16 Kasım 2009

sevdim seni bir şekilde

yunusa her yerden çok uzakta' yı vermem ve bugün oturup kitaba bakmamız, bazı bölümleri tekrar okuttu bana. hayatımın altına sızmış ve ben dediğim varlığa karışmış cümleler... şu cümle her şeyi anlatıyor aslında;
"haftalarca, her sabah uyandığımda, geceleri yatağımdayken, buna dayanamayıp ağlamak istedim. dayanabildim ve ağlamadım. ağlanacak bir şey yoktu ortada."

bunun dışında sanırım her şey yoluna girdi artık. ipekle, fıratla, erkek ırkıyla... bazı şeyler kendi kendine çözüldü, bazıları koptu ve bazılarını çözmek için çaba verdim. ama, mutluluktan geçtim huzur lazım derim ya. hakikaten öyle... içimdeki huzursuzluk sadece arada uğrayan bir misafir artık. belki bu yüzden canımı acıtan ama zamanında sevdiğim herkesi affettim. bunun kapıları açmak olduğunu düşünürdüm. ama fark ettim ki aslında bu şekilde kapanıyormuş kapılar. şu saatten sonra giden ya da gittiğim her kim varsa, tekrar bana gelse kaç yazar...

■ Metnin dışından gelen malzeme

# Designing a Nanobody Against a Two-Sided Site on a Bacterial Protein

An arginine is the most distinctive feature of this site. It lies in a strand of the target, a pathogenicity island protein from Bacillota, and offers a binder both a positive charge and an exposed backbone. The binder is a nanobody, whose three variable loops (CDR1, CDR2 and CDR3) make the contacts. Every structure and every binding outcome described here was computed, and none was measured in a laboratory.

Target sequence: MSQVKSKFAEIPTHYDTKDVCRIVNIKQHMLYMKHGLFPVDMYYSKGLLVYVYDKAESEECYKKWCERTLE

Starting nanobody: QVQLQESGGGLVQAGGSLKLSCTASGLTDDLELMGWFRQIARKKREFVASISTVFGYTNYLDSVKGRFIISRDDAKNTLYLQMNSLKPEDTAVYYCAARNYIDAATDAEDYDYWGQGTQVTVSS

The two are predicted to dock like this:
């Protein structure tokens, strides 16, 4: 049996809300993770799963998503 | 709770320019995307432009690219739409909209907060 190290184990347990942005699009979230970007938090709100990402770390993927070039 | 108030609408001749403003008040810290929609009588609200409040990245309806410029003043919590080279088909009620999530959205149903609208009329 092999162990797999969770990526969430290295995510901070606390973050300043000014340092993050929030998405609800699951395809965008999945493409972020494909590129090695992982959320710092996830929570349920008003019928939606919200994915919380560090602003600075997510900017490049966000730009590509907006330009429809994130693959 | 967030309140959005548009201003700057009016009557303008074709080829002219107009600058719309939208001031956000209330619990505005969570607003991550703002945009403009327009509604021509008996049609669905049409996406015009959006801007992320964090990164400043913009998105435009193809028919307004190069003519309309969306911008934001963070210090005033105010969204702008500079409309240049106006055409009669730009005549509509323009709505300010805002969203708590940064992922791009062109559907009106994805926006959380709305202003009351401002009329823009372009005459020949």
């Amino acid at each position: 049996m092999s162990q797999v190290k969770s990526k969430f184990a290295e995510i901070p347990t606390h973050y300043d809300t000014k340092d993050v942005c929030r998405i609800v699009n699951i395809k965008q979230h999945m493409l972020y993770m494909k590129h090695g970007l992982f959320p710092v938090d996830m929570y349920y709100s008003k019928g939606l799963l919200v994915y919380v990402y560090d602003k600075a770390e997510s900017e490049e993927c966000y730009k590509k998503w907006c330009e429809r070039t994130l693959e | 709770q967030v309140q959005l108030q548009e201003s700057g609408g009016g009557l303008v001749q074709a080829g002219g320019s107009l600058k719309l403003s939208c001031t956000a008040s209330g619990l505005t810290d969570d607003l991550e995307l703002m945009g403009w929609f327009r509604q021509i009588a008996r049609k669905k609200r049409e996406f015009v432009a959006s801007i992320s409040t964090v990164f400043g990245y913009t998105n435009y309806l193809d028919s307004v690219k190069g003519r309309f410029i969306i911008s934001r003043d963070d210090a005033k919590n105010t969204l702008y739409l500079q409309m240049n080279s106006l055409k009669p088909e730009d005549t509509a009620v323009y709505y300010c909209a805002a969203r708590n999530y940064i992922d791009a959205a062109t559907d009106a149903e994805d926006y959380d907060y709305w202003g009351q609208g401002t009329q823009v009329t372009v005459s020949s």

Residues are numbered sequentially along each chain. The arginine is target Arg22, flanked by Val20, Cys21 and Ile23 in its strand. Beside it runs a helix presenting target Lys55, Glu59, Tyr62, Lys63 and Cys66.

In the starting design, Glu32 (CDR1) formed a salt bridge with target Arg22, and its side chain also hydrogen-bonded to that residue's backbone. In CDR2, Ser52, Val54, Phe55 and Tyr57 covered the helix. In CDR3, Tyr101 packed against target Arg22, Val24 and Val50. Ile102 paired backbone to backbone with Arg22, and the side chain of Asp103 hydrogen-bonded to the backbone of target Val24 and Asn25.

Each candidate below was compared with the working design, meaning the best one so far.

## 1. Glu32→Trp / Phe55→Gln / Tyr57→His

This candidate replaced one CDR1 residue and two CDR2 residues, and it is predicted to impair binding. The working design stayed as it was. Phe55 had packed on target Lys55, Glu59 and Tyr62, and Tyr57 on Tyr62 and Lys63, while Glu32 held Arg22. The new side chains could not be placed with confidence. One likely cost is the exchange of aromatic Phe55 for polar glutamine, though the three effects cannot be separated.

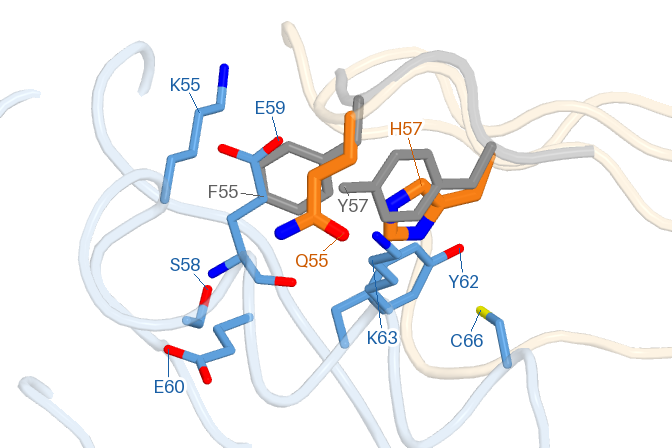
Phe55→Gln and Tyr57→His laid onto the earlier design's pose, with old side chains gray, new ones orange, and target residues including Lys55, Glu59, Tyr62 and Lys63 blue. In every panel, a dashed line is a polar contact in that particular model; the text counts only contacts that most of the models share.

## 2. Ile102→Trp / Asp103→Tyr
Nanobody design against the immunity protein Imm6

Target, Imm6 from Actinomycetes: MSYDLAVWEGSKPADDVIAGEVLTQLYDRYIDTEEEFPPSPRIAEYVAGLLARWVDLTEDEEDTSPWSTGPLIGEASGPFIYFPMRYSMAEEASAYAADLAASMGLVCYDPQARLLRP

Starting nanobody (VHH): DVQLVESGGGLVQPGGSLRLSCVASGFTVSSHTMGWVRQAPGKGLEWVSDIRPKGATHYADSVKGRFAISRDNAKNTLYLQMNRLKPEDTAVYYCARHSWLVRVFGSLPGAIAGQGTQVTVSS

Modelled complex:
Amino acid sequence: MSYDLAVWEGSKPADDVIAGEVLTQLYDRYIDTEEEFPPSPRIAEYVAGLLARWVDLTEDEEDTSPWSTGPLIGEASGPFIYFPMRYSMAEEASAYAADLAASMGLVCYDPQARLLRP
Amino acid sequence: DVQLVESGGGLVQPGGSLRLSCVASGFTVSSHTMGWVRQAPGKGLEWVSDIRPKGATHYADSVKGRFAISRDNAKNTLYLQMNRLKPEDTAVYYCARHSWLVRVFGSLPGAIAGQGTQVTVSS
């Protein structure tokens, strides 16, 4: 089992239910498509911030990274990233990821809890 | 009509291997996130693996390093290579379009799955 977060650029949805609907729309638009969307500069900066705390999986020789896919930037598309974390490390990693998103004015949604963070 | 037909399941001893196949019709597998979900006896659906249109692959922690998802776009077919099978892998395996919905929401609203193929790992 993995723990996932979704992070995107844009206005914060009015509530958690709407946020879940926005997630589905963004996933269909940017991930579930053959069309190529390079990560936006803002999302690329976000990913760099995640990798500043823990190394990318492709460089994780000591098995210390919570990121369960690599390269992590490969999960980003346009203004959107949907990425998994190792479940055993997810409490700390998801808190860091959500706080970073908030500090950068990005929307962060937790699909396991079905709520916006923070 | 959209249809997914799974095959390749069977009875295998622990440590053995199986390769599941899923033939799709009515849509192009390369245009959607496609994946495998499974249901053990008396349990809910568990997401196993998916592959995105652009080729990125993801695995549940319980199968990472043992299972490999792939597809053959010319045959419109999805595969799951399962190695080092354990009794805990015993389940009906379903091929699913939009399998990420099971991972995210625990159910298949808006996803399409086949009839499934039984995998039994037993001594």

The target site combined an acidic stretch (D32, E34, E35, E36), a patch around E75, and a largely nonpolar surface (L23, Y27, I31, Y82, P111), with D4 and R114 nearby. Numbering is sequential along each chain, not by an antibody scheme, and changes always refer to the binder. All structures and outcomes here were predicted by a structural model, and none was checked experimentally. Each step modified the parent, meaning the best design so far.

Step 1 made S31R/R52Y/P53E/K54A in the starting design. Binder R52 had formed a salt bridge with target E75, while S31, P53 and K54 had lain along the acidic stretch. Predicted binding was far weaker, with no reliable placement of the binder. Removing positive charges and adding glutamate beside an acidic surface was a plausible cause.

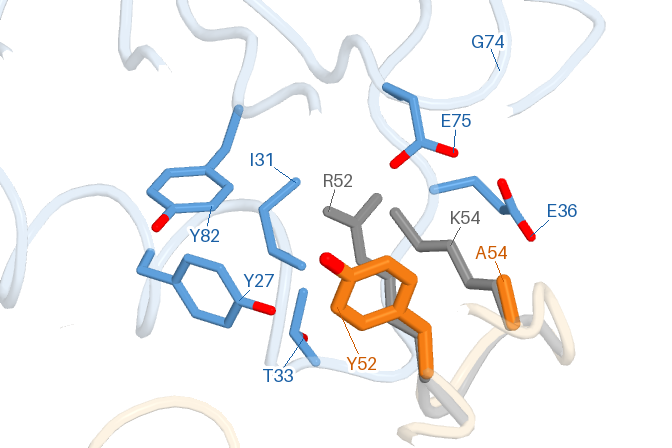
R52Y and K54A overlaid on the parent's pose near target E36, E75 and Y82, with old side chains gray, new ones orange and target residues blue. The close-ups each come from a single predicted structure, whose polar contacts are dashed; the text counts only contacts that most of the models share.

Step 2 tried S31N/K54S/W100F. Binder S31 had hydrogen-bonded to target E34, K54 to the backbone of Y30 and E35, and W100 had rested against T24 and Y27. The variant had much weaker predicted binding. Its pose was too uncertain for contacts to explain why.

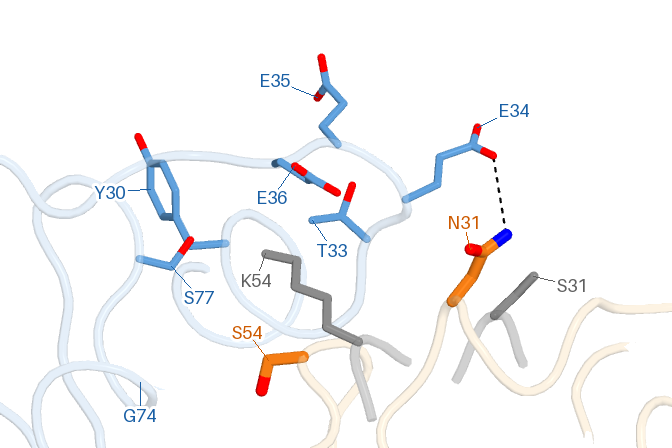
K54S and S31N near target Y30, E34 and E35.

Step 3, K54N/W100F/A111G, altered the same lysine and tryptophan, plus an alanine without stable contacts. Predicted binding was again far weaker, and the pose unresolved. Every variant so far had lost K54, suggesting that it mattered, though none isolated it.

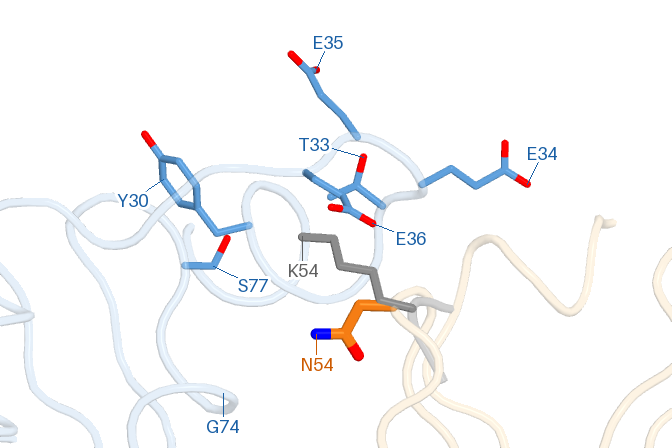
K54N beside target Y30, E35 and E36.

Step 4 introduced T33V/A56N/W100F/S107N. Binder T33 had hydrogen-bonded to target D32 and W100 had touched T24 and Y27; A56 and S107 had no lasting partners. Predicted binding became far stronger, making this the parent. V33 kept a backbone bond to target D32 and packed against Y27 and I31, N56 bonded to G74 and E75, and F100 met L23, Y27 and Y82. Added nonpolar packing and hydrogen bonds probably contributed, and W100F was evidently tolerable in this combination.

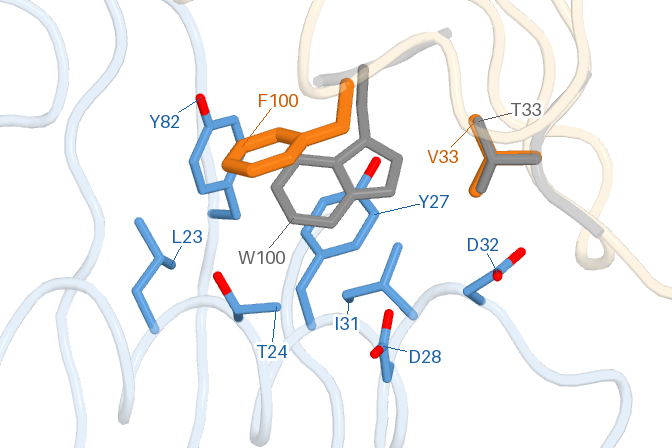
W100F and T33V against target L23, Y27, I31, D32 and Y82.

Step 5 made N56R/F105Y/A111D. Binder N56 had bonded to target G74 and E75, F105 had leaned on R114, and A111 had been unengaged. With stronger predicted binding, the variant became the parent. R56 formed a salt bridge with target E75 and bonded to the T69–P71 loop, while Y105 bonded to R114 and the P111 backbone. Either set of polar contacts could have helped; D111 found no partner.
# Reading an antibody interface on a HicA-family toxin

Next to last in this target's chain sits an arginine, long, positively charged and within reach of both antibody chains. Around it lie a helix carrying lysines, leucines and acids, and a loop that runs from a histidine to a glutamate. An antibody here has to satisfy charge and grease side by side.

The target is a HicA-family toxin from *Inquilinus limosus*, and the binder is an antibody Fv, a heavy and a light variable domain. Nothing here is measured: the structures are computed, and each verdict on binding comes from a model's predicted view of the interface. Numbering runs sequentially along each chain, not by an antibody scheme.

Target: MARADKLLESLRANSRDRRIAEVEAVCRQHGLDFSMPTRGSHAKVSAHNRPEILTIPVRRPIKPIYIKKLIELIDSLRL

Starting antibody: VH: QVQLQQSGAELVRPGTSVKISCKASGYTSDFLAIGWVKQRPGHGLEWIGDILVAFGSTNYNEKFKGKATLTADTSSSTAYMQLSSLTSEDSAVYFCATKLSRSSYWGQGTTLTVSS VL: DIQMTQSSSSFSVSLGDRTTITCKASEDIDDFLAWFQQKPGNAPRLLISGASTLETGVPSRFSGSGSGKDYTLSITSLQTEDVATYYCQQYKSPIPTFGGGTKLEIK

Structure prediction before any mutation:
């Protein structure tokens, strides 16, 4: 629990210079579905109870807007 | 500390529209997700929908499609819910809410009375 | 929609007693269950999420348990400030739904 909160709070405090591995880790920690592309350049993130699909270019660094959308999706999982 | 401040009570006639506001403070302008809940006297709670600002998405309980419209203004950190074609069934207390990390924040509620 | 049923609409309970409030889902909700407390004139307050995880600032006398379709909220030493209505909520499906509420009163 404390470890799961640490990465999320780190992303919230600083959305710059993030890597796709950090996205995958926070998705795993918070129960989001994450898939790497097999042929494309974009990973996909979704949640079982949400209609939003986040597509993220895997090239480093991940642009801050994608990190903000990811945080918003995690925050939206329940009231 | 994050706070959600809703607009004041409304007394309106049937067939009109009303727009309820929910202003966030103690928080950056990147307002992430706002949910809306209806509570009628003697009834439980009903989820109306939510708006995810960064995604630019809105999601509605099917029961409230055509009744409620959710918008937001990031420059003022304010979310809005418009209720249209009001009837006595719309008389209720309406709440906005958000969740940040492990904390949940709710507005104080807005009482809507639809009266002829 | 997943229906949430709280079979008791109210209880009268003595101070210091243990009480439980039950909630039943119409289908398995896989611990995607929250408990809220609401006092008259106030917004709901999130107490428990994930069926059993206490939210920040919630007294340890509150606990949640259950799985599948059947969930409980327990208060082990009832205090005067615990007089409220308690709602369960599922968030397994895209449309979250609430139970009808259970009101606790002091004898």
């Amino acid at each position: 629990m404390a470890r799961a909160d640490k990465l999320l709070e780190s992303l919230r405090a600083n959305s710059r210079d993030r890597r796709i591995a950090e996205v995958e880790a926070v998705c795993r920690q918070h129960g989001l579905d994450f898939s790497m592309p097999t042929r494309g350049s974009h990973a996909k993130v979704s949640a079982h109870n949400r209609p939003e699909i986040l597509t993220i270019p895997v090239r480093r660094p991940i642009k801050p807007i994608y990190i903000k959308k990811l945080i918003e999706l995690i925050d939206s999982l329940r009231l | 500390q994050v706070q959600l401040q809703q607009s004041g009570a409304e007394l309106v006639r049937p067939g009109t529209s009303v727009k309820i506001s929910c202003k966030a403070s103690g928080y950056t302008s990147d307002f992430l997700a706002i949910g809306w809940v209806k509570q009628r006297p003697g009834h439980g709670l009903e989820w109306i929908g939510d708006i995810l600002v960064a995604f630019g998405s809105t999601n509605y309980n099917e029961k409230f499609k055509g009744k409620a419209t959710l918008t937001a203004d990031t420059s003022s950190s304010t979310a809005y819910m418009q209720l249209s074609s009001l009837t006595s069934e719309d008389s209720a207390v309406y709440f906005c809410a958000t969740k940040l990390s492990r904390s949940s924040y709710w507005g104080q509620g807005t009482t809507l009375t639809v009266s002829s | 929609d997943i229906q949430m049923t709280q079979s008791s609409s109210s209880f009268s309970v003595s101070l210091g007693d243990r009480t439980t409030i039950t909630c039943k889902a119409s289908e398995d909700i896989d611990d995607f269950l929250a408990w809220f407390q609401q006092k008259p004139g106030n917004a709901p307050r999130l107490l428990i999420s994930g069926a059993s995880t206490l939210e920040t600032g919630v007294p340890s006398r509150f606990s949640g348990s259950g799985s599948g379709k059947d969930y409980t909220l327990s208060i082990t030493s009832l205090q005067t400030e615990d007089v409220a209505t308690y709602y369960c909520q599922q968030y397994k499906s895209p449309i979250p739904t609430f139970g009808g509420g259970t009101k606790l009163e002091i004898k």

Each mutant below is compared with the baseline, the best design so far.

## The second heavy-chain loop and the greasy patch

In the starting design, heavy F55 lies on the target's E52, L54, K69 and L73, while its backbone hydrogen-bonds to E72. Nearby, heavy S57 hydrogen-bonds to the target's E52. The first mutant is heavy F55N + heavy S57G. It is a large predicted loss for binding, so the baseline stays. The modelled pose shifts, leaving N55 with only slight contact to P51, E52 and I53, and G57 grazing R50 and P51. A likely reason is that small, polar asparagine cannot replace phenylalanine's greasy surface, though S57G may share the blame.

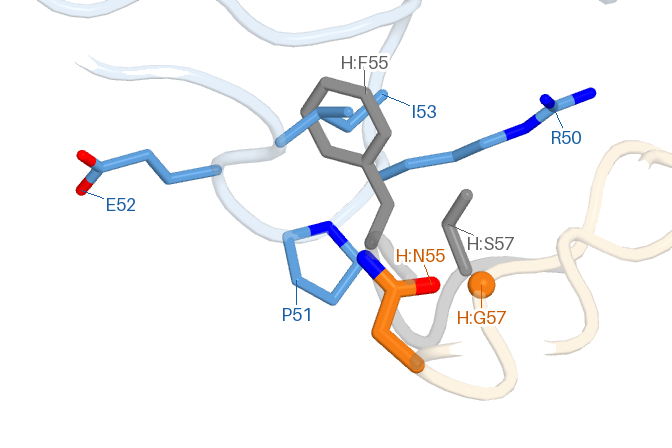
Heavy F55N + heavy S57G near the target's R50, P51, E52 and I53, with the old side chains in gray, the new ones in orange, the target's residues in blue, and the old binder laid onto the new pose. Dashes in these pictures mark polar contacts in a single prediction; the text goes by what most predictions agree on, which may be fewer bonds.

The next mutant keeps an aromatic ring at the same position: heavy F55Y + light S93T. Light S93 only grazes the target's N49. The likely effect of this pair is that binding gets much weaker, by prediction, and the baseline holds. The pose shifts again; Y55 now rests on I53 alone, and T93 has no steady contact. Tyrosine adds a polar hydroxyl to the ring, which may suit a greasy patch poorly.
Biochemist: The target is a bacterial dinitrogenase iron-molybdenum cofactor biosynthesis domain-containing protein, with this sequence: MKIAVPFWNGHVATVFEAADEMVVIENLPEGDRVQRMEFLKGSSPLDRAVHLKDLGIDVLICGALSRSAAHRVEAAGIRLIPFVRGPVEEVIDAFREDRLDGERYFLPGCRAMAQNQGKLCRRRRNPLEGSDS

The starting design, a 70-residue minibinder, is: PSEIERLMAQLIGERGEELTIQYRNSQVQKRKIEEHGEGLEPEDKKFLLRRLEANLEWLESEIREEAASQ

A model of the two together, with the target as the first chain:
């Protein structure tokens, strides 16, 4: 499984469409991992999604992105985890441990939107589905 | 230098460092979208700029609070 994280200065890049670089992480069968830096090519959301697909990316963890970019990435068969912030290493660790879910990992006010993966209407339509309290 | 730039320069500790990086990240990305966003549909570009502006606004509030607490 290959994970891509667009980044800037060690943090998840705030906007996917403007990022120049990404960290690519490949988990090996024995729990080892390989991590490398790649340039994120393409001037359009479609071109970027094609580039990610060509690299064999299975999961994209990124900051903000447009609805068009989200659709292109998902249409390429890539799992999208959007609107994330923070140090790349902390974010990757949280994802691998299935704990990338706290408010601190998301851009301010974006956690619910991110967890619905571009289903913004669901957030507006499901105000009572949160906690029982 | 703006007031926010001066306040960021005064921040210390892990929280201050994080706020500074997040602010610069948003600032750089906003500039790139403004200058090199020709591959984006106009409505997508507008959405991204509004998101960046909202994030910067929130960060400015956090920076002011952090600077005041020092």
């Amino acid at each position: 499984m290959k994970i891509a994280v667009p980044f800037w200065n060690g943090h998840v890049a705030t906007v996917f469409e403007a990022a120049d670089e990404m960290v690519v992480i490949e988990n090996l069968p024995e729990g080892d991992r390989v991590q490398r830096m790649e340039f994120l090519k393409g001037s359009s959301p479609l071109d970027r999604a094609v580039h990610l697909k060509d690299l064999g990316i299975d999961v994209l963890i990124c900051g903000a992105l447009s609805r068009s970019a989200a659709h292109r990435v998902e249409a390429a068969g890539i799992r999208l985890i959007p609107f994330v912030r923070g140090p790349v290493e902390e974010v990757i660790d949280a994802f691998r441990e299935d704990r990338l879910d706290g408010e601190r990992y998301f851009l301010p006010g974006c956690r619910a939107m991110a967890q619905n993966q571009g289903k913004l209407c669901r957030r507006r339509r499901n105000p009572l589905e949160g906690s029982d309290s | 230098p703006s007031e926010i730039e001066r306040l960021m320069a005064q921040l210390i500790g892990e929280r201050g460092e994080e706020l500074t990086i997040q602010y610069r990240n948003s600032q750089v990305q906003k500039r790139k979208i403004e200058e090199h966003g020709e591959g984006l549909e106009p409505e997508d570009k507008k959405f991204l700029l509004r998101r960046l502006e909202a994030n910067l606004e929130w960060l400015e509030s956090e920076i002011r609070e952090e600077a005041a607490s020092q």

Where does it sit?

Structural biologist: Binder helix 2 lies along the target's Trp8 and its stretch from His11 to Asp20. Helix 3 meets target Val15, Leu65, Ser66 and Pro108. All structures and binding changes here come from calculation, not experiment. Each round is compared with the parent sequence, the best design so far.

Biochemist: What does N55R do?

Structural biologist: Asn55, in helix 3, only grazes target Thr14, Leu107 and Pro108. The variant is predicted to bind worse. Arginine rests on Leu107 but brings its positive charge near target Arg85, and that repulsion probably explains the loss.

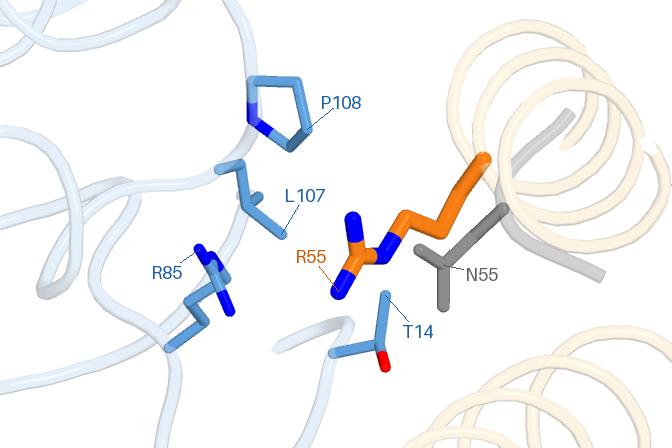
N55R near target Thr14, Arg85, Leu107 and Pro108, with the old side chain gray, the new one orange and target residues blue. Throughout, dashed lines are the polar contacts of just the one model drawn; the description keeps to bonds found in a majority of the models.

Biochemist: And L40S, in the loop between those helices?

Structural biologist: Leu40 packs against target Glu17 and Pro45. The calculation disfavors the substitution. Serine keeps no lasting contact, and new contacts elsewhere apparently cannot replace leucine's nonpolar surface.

tek sorun yanlış bir yere sürüklenme ihtimalim. bundan korkuyorum. korku beni cezbediyor. evet tek sorun bu. ama bunu da sorundan saymamalı belki de.

8 Kasım 2009

benim şöyle bi huyum var, hislerimi çok abartıyorum. ya da abartmıyorsam da çok çabuk pes ediyorum. yine öyle oldu. bitti. ve evet iyiyim.